Among the entries below, how many lines have the string "keeps" in them? Only the number should be given.

Given information:
/---

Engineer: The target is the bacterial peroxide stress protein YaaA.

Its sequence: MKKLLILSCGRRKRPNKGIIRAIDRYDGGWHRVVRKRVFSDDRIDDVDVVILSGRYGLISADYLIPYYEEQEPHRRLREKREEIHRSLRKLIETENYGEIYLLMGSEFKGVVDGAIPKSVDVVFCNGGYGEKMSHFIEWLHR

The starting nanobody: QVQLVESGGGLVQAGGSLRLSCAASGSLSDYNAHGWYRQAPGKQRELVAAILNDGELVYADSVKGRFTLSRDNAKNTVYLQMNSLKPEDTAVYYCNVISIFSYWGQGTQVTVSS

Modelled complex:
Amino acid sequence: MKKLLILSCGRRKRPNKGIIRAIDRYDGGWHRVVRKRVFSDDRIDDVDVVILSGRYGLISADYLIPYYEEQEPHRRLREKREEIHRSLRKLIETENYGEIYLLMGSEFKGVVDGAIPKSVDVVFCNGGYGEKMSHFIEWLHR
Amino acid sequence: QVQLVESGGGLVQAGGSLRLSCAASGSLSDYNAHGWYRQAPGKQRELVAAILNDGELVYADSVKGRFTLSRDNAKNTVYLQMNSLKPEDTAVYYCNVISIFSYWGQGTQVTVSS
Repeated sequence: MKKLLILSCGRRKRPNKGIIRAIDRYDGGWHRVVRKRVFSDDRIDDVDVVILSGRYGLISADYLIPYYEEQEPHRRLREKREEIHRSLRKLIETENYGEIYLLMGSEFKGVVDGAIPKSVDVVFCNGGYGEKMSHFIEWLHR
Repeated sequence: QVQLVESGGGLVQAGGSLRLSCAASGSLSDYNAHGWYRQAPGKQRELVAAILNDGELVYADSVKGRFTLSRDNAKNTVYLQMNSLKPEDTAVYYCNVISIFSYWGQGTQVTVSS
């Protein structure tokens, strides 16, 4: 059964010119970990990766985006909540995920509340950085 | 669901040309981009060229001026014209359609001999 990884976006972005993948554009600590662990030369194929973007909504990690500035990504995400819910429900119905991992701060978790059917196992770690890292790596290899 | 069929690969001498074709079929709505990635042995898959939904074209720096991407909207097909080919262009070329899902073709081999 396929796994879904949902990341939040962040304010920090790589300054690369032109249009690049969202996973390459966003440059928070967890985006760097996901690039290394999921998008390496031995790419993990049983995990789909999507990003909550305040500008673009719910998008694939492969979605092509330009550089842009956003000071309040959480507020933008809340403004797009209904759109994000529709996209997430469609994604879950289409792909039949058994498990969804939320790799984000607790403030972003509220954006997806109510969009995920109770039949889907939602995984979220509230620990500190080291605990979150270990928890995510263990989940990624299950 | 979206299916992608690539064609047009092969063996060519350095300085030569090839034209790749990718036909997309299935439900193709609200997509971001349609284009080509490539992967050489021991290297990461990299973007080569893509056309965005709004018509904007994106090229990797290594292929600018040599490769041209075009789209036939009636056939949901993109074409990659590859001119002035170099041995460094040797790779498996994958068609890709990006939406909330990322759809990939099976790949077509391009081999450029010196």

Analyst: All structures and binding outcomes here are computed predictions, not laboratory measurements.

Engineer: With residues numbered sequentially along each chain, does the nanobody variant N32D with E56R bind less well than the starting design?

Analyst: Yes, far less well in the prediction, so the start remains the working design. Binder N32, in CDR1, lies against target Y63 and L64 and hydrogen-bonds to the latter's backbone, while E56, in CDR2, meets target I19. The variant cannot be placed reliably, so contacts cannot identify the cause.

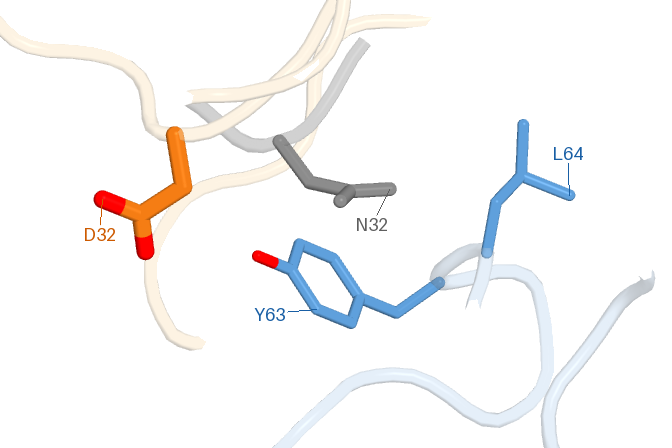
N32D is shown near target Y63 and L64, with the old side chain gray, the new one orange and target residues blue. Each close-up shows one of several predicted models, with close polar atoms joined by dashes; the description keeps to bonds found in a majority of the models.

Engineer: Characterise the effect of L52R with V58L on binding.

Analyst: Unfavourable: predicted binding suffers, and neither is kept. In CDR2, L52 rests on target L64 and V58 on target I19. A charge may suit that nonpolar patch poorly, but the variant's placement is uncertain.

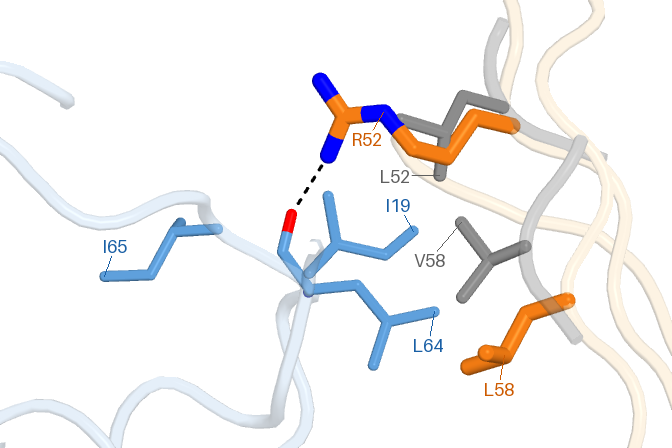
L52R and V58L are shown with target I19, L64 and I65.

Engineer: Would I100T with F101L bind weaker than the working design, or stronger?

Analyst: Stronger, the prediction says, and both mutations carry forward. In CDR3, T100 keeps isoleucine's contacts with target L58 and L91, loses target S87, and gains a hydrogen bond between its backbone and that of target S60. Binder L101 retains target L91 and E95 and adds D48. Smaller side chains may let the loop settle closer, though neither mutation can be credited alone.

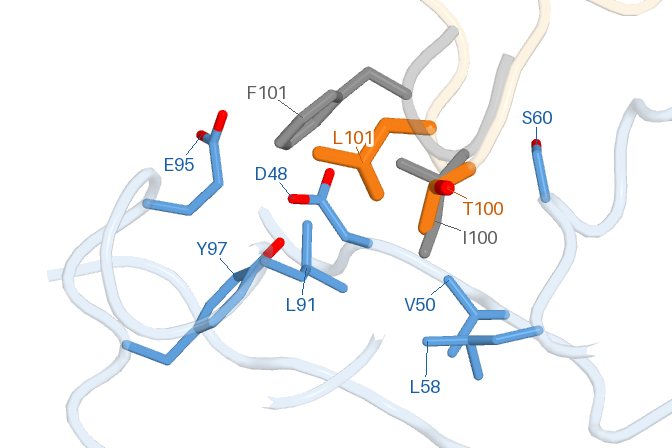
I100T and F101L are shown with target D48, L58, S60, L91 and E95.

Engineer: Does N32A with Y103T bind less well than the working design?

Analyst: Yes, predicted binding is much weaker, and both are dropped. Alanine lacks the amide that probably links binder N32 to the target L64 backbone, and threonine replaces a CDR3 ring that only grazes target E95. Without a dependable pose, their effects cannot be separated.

\---

The answer:
2